We then invest heavily into their investment education, so we talk a lot about our methodology and how we pick certain locations. We share some history of Australian property markets to substantiate some of our beliefs. It’s all about earning trust and confidence. That’s done in the early stages of the relationship.
Then it’s a matter of working out a strategy that’s tailored for their needs. Everyone’s budget is going to be different. Everyone’s investment journey ahead is going to have different time periods. Different people have different appetites for risk. So, we need to make sure that both parties are really comfortable with each other, and then we start making recommendations about a specific city and finding an individual property.
We do it at Rod and Karen’s pace, so it would have been roughly about four months after we met when we found that first property. And we intentionally didn’t want to have two property transactions on the go, so even though their strategy was to initially buy two, we didn’t want to overwhelm them and have two on the go, as I said.
We took our time. We found one. We make sure the due diligence stacked up and got the lowest price. It settled. We got a tenant in. They took a breath for a couple weeks and then we started the process for that second property.
Kevin:  I want to thank you for sharing that story with us, and I also want to thank Karen and Rod for allowing us to do it. It’s a great story. It’s one of the many stories that you’re going to pick up if you go to the Propertyology website. There are a lot of success stories there, a lot of great reasons why you’d want to deal with these guys. We recommend them. You can check their channel out, too, on Real Estate Talk. That’s Propertyology.
Simon Pressley, thank you so much for your time.
Simon:  Always a pleasure, Kevin.
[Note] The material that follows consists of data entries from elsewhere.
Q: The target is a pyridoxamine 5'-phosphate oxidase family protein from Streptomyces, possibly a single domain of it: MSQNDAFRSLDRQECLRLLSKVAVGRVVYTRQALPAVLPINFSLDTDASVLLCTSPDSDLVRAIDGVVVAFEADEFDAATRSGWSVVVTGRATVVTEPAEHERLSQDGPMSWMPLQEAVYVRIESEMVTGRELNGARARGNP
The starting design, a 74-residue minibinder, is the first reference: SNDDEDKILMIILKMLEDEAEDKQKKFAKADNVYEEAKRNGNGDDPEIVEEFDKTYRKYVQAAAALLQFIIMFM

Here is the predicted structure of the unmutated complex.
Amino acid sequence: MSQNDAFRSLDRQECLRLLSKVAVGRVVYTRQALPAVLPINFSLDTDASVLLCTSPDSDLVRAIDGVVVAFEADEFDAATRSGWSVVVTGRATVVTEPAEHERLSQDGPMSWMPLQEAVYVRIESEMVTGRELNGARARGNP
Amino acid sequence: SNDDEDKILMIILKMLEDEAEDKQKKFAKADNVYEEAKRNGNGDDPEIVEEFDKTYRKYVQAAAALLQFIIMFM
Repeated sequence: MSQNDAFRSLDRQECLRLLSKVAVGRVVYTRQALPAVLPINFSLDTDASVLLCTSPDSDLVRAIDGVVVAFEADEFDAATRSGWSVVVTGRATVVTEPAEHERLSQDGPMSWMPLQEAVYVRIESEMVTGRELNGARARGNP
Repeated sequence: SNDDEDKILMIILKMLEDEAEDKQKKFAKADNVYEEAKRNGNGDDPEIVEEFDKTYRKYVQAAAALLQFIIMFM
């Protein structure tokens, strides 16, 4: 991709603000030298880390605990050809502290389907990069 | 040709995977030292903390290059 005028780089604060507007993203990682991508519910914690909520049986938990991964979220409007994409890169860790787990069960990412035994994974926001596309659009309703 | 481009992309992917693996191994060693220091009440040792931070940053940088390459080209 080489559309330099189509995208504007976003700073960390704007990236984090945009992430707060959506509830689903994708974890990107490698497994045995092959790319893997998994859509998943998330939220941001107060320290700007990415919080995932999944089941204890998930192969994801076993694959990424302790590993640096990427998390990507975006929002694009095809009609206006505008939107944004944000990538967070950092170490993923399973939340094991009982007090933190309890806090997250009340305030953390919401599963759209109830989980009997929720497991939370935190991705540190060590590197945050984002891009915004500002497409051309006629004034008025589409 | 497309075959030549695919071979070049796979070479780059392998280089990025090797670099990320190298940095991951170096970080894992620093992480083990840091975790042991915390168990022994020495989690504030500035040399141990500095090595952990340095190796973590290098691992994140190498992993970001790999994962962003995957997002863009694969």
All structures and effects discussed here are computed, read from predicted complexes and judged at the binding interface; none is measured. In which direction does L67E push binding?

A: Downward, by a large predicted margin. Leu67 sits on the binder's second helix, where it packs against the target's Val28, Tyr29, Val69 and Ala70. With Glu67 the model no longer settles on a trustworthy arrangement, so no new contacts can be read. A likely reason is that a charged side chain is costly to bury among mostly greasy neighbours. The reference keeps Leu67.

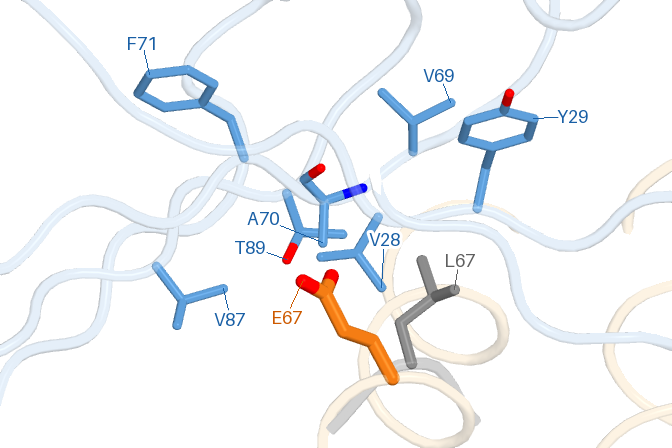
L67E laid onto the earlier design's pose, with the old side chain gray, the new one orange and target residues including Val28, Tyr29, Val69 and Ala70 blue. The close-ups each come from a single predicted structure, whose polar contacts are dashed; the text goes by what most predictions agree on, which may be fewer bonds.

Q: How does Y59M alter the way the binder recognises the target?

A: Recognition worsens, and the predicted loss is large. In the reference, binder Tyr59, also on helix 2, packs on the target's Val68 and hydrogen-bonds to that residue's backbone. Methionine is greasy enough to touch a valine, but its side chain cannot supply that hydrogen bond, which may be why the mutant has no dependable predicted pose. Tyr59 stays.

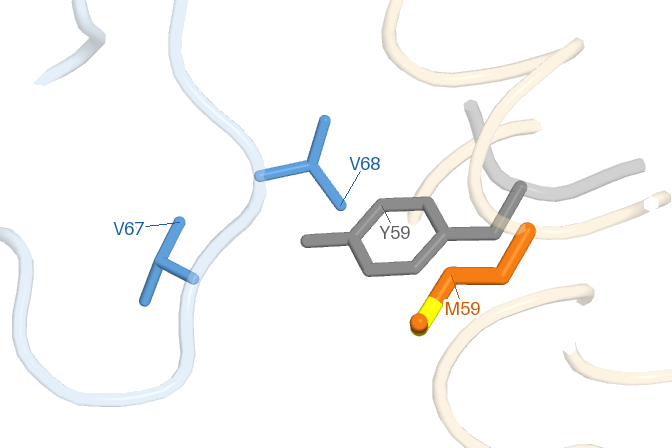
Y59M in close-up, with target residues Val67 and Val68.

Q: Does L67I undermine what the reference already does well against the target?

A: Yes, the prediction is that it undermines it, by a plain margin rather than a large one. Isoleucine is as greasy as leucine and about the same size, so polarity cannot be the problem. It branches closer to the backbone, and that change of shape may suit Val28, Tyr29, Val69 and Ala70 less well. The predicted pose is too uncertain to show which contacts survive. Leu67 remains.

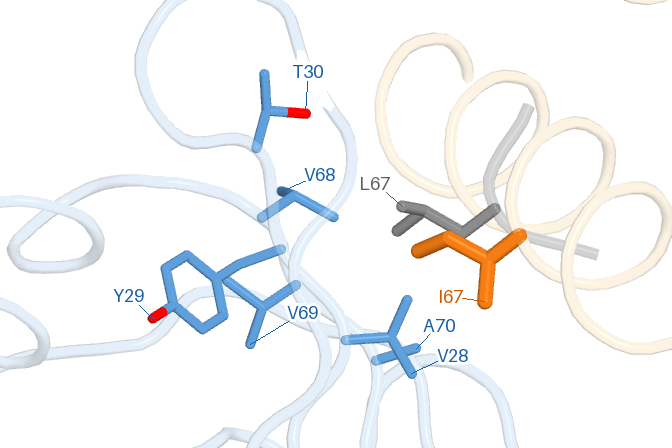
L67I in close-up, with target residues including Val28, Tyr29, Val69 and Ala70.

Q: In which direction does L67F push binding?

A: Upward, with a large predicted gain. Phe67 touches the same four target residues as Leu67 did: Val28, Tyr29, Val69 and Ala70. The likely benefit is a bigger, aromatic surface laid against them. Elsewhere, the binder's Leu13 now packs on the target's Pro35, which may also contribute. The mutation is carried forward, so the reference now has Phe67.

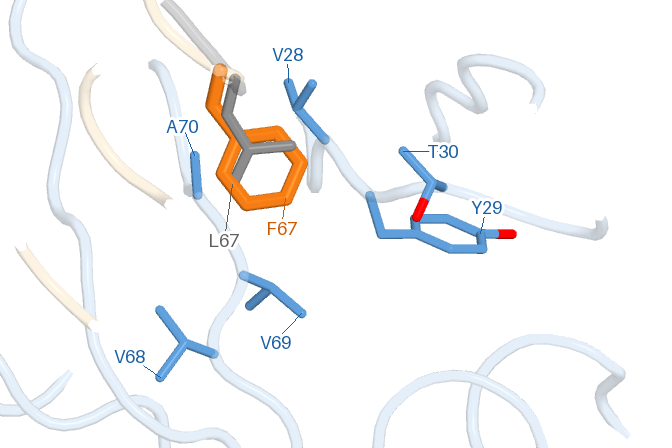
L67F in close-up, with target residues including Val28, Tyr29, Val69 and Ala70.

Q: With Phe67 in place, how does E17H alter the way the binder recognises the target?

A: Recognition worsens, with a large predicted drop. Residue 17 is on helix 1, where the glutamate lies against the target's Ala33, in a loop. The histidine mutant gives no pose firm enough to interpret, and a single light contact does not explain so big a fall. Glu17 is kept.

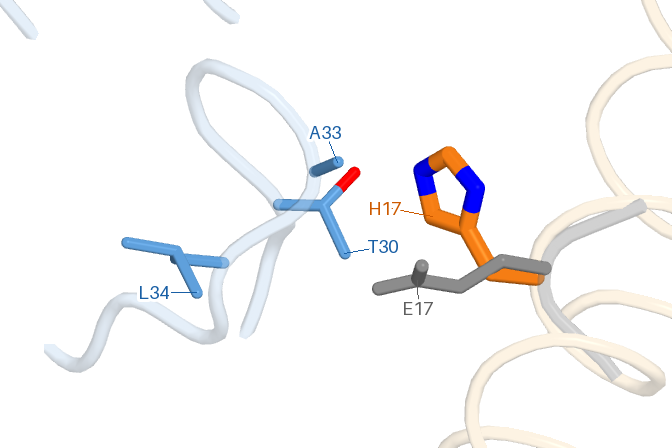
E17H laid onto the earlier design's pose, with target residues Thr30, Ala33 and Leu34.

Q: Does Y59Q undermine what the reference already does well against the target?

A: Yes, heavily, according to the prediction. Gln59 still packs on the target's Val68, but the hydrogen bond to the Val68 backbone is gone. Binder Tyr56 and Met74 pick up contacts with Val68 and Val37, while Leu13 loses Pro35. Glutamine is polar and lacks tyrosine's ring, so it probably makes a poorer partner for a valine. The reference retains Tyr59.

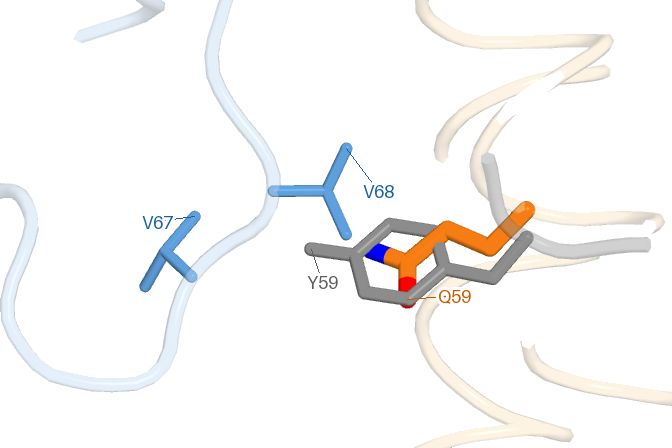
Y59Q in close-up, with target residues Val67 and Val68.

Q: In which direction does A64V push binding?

Have a great day.

Not all buyers agents are the same – Miriam Sandkuhler

Kevin:  There’s a saying that you get what you pay for – nothing truer when you’re dealing with people like buyer’s agents. Joining me to talk about that – that you get what you pay for – is Miriam Sandkuhler from Property Mavens.
Good day, Miriam.
Miriam:  Hi, Kevin.
Kevin:  True, isn’t it – you get what you pay for. I guess that raises the question: how do you distinguish a good buyer’s agent from an average one, Miriam?
Miriam:  That’s a great question, Kevin. What I say to people is it’s like any industry: there will always be those who are more qualified, more experienced, have more expertise than some others, and so like any industry, it’s important to ask the right questions of the person you’re looking to engage.
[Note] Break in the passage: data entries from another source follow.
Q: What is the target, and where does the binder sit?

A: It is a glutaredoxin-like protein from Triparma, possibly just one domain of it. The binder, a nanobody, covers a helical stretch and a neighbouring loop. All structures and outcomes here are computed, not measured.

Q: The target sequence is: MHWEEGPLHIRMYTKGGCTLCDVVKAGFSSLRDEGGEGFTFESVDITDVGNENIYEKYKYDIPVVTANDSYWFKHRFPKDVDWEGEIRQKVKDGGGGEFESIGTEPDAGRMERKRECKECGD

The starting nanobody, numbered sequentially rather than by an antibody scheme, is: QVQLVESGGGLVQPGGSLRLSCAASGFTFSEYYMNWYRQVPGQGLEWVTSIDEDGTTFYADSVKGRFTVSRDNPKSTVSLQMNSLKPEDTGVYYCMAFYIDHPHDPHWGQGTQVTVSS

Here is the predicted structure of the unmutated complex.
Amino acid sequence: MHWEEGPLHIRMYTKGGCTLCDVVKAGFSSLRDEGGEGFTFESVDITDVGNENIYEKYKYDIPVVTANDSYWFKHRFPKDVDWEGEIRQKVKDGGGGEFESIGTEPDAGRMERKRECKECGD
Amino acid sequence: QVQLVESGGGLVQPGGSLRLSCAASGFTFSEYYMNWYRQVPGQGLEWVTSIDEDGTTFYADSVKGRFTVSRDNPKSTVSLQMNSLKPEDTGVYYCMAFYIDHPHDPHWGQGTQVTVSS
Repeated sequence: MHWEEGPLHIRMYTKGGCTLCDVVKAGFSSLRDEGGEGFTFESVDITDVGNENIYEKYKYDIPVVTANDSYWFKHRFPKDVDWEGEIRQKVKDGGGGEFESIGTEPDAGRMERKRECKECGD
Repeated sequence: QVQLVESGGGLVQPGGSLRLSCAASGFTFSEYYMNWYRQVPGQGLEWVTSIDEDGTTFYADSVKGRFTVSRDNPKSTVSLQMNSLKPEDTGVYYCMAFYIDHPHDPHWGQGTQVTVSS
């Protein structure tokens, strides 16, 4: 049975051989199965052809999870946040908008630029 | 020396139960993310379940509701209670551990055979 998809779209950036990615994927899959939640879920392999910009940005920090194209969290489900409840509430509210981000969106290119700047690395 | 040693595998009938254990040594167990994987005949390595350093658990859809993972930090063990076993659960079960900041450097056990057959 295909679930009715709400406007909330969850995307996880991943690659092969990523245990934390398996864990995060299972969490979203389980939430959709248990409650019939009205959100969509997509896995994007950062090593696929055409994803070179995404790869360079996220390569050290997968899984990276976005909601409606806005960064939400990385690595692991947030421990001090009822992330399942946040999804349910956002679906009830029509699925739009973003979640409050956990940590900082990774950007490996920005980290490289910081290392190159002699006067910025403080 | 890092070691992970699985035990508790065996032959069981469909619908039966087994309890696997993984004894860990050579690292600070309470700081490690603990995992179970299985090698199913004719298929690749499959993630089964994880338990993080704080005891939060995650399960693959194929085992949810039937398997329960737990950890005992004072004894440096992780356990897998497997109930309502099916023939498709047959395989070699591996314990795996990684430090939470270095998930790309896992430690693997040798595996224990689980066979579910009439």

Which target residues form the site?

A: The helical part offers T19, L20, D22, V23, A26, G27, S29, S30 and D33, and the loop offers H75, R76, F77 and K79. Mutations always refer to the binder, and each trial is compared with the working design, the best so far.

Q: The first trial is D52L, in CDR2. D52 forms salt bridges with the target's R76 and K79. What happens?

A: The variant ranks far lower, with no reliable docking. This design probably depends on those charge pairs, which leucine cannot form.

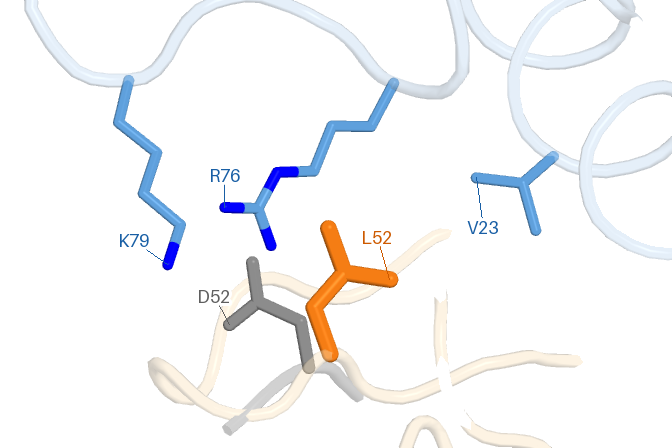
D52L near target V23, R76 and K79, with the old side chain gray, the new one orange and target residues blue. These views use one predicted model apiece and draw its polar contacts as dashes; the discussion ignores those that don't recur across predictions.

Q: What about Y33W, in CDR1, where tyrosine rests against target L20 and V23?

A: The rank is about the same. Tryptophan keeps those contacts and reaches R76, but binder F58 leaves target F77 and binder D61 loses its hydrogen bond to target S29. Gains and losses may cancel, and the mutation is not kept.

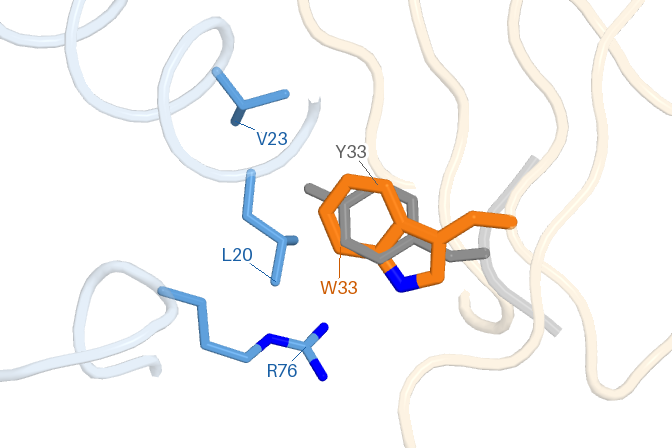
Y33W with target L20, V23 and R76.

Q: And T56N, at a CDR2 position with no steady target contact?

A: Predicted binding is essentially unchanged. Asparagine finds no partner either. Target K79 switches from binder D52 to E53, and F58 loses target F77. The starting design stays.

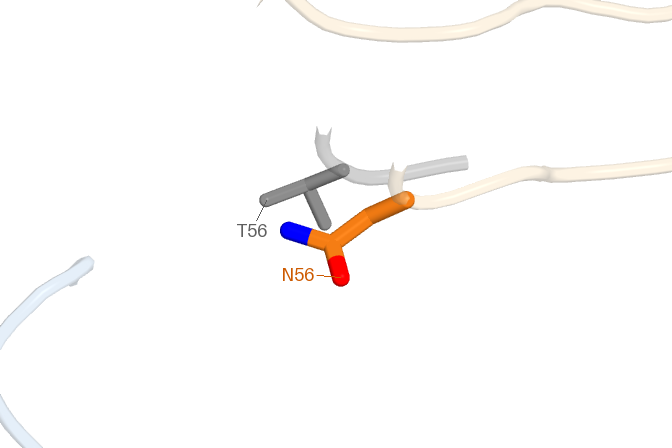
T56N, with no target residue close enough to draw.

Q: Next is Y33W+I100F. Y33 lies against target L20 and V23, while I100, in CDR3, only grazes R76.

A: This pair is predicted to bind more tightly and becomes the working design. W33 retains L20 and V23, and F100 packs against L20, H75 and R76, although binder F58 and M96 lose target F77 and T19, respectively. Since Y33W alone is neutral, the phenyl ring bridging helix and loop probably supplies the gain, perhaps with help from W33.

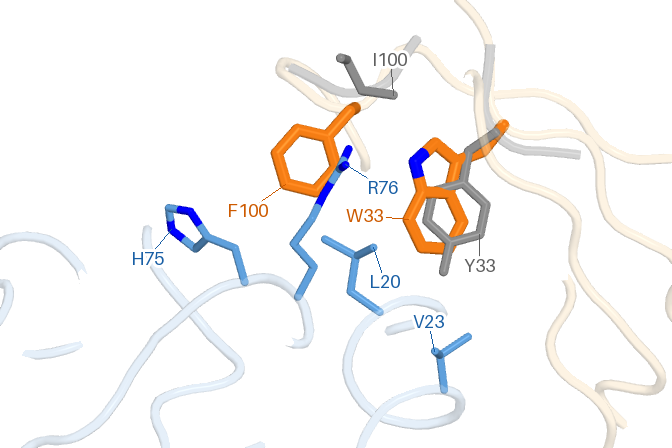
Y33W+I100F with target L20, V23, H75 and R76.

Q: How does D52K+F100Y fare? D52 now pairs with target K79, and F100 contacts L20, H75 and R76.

Kevin:  Sometimes it’s hard to know what questions to ask, and even then, Miriam, what answers to expect, because salespeople are very good at selling themselves, aren’t they?
Miriam:  Absolutely. A lot of it is really around evidence. It doesn’t matter what someone says; it’s “Where’s the evidence that you can provide to support that?” And that evidence can be through case studies, it can be through client testimonials or success stories, but particularly testimonials and case studies and evidence of expertise and outcomes is certainly something to be asking for when dealing with a buyer’s advocate.
But more importantly, to start with, you want to make sure that you’re genuinely dealing with an independent, licensed estate agent who’s acting as a buyer’s agent, because there are some selling agents who masquerade and pretend they’re buyer’s agents but they get paid by the vendor, which means they’re not – in fact – a buyer’s advocate.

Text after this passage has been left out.